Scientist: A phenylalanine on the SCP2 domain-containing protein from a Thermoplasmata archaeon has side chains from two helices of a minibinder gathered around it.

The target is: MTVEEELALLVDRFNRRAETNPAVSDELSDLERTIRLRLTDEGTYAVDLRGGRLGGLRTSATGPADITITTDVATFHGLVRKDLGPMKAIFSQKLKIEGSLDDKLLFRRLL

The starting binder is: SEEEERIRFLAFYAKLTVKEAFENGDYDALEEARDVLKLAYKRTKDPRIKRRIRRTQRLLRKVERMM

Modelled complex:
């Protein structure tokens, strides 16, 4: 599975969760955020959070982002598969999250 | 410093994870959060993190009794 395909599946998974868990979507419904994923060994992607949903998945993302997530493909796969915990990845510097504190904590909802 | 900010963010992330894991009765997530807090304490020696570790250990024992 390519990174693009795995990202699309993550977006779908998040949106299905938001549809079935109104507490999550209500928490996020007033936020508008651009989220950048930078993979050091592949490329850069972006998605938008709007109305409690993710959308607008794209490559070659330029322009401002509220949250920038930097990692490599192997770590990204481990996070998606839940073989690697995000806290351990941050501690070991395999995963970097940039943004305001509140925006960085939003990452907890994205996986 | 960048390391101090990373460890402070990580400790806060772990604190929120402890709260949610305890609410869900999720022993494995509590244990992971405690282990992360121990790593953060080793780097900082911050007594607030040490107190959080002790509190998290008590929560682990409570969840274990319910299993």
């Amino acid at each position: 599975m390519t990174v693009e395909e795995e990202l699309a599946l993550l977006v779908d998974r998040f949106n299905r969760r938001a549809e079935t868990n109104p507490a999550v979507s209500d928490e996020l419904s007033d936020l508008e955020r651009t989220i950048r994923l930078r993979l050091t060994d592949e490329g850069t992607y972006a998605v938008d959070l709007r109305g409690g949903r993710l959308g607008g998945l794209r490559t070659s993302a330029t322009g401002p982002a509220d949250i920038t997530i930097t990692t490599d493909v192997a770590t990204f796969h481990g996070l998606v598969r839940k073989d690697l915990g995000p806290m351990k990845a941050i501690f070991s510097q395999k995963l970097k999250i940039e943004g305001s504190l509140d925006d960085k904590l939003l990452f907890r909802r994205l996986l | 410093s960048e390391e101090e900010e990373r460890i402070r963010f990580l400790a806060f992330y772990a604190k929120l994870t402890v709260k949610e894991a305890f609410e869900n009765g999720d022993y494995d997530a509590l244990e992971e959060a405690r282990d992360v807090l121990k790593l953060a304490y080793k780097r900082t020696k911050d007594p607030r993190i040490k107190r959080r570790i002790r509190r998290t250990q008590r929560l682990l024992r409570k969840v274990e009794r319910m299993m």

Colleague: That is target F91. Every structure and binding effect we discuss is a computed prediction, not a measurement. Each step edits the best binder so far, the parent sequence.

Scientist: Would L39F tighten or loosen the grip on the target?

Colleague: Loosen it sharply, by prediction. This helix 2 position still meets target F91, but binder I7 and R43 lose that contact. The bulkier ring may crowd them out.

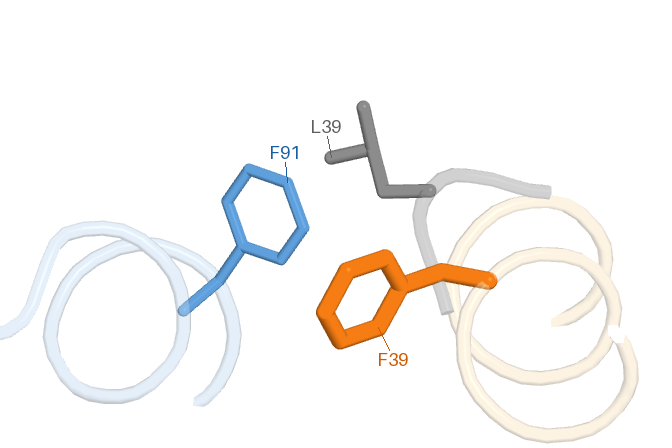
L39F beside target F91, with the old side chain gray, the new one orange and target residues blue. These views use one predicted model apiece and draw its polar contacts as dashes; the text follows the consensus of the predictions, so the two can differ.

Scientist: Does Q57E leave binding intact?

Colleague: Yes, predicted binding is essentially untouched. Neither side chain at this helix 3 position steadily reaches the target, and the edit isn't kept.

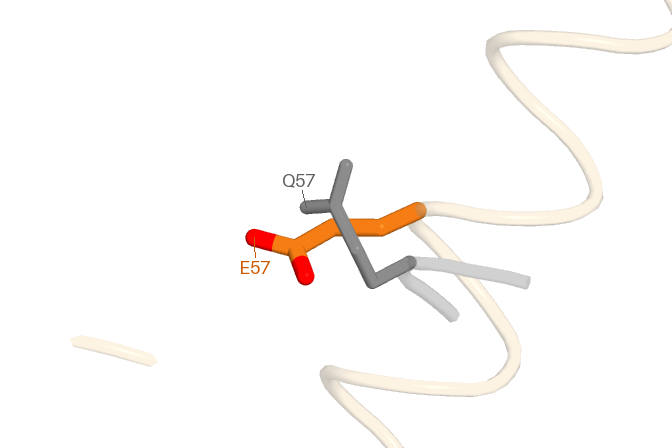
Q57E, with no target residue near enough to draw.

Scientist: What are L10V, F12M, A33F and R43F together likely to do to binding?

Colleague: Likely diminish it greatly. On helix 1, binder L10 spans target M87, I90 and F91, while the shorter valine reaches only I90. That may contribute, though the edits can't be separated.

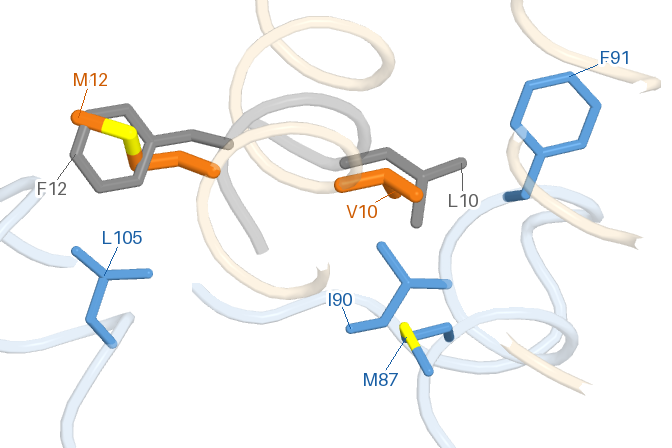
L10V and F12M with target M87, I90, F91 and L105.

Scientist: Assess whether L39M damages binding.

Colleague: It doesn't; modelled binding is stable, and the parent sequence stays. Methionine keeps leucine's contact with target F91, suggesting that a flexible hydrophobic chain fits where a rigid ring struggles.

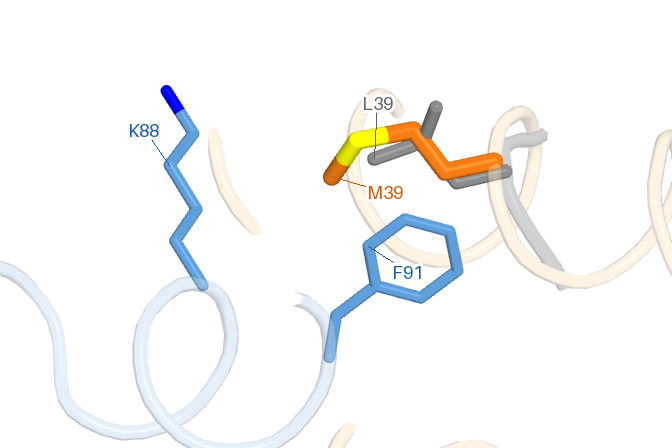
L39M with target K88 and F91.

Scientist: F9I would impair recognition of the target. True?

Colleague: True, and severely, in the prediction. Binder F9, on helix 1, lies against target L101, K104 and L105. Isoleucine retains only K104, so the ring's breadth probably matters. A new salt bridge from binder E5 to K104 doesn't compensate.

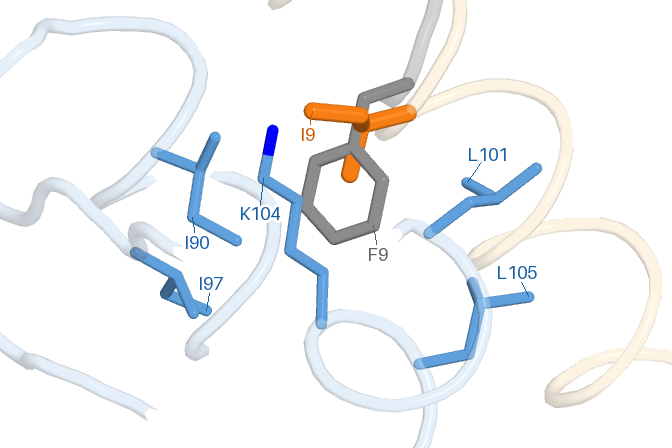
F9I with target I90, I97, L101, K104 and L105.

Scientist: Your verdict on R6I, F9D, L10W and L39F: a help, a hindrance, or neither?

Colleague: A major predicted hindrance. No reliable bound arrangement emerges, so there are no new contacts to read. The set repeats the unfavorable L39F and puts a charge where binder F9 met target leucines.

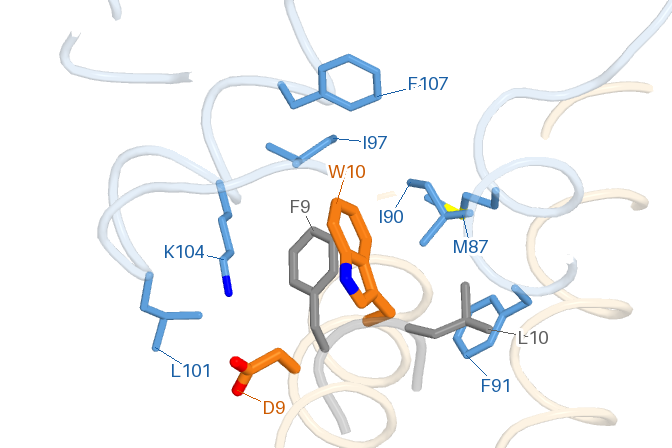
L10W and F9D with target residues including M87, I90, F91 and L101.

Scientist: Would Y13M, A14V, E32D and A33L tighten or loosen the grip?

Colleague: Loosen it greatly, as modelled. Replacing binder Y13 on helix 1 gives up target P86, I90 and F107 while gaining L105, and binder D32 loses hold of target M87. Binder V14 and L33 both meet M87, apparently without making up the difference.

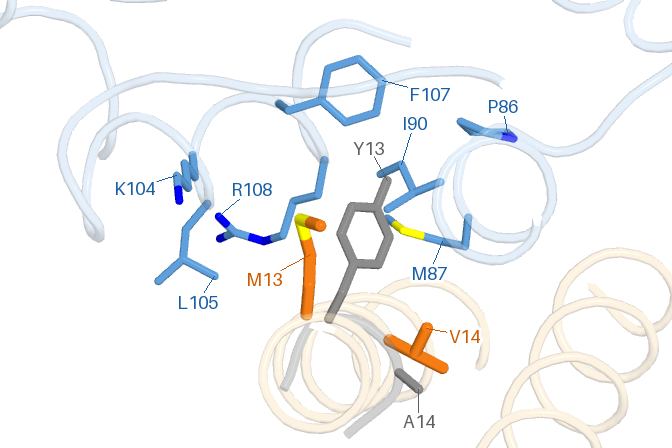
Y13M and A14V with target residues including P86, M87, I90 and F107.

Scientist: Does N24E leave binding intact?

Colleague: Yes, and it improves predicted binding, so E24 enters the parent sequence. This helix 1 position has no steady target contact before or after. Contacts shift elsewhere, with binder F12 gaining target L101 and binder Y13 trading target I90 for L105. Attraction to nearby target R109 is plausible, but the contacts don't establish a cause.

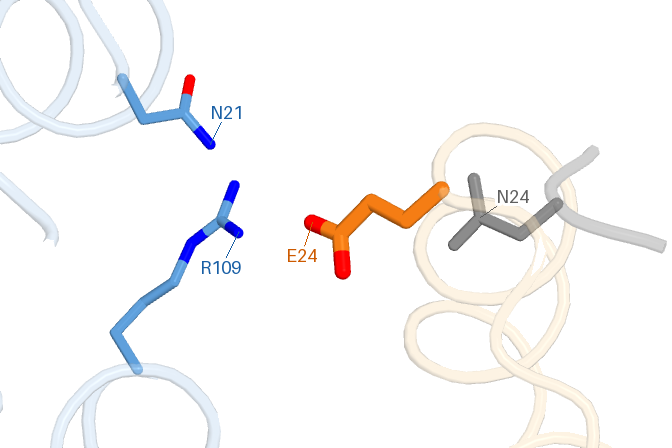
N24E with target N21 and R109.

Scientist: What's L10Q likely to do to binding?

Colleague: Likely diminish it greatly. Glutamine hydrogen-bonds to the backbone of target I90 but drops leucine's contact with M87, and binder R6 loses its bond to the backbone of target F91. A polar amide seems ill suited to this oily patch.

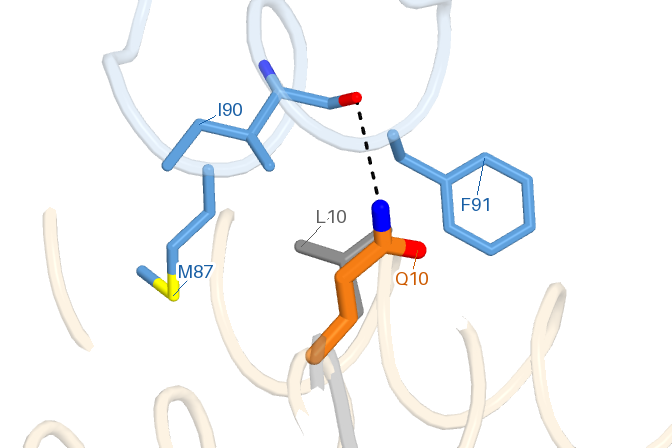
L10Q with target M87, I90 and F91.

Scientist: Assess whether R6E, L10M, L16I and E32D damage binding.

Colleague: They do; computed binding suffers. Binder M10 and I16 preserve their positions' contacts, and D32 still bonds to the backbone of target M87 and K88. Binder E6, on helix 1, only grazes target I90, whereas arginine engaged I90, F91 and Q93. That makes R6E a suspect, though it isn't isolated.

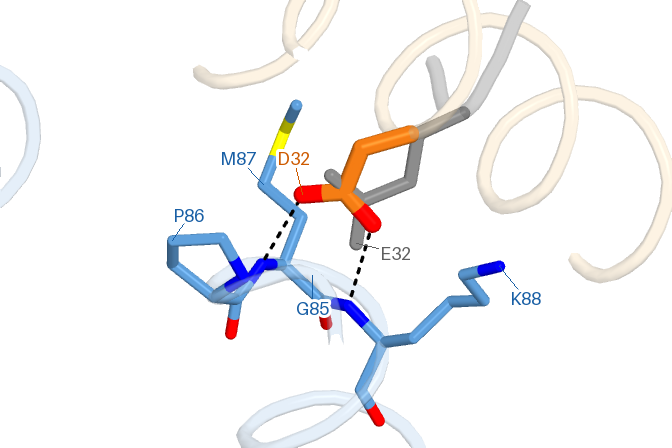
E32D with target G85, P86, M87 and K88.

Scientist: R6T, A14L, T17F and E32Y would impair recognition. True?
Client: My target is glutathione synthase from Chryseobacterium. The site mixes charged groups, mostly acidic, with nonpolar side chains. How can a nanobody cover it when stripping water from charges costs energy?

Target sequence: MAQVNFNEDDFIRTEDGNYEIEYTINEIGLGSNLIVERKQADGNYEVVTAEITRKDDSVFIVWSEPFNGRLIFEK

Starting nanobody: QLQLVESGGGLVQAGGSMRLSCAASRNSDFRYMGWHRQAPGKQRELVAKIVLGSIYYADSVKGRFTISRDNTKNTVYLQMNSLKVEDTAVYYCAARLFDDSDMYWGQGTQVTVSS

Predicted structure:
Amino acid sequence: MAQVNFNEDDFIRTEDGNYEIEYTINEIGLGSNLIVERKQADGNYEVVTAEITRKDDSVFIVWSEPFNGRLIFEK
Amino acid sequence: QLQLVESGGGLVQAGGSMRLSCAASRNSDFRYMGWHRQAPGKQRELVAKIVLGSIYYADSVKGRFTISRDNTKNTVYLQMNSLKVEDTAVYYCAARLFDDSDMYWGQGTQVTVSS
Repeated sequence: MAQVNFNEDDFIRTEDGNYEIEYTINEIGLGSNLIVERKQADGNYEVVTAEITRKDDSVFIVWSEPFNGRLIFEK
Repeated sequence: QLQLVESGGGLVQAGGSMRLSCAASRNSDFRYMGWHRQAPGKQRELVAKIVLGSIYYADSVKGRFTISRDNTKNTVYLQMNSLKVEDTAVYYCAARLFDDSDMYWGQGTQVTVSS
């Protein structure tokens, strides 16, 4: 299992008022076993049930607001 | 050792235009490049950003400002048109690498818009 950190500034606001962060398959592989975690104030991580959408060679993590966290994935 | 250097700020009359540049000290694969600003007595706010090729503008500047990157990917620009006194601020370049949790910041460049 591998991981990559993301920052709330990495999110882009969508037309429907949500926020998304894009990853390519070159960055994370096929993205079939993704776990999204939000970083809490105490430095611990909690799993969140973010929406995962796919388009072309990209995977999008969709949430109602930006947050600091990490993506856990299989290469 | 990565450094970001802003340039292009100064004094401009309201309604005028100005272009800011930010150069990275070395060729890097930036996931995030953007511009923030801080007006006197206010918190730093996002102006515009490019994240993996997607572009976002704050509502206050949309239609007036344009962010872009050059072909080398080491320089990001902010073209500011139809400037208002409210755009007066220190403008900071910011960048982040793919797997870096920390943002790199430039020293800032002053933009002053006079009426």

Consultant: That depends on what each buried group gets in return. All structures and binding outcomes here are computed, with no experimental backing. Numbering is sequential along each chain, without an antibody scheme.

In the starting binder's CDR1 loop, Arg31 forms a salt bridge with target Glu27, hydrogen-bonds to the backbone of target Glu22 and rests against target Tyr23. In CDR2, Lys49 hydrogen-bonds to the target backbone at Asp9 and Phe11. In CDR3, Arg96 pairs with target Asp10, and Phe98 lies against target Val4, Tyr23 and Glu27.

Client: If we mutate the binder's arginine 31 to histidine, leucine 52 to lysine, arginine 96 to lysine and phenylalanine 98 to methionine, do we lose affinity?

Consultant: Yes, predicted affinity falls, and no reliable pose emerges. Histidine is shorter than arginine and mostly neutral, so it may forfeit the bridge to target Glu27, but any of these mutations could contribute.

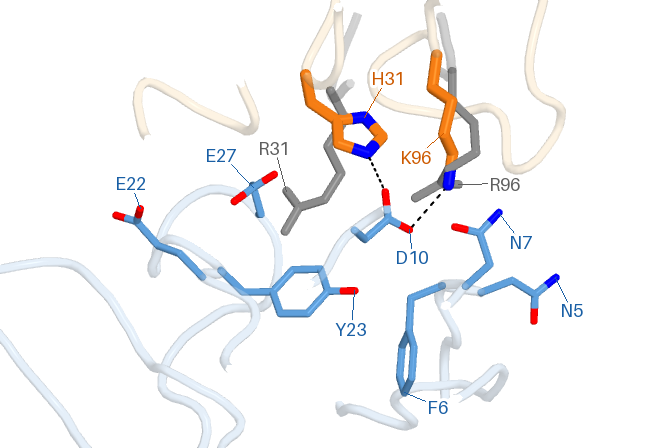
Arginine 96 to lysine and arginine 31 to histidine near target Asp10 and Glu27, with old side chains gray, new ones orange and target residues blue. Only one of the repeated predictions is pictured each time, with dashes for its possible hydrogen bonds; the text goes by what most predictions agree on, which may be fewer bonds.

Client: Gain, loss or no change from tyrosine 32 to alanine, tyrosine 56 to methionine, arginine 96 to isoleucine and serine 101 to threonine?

> **WHAT YOU ARE ASKED TO DO**
Leave out every picture, and copy exactly the lines above starting at the one holding "Q57E, with no" and ending at the one holding "Scientist: Your verdict", no more and no less.

> **SOLUTION FOR THIS EXERCISE**
Q57E, with no target residue near enough to draw.

Scientist: What are L10V, F12M, A33F and R43F together likely to do to binding?

Colleague: Likely diminish it greatly. On helix 1, binder L10 spans target M87, I90 and F91, while the shorter valine reaches only I90. That may contribute, though the edits can't be separated.

L10V and F12M with target M87, I90, F91 and L105.

Scientist: Assess whether L39M damages binding.

Colleague: It doesn't; modelled binding is stable, and the parent sequence stays. Methionine keeps leucine's contact with target F91, suggesting that a flexible hydrophobic chain fits where a rigid ring struggles.

L39M with target K88 and F91.

Scientist: F9I would impair recognition of the target. True?

Colleague: True, and severely, in the prediction. Binder F9, on helix 1, lies against target L101, K104 and L105. Isoleucine retains only K104, so the ring's breadth probably matters. A new salt bridge from binder E5 to K104 doesn't compensate.

F9I with target I90, I97, L101, K104 and L105.

Scientist: Your verdict on R6I, F9D, L10W and L39F: a help, a hindrance, or neither?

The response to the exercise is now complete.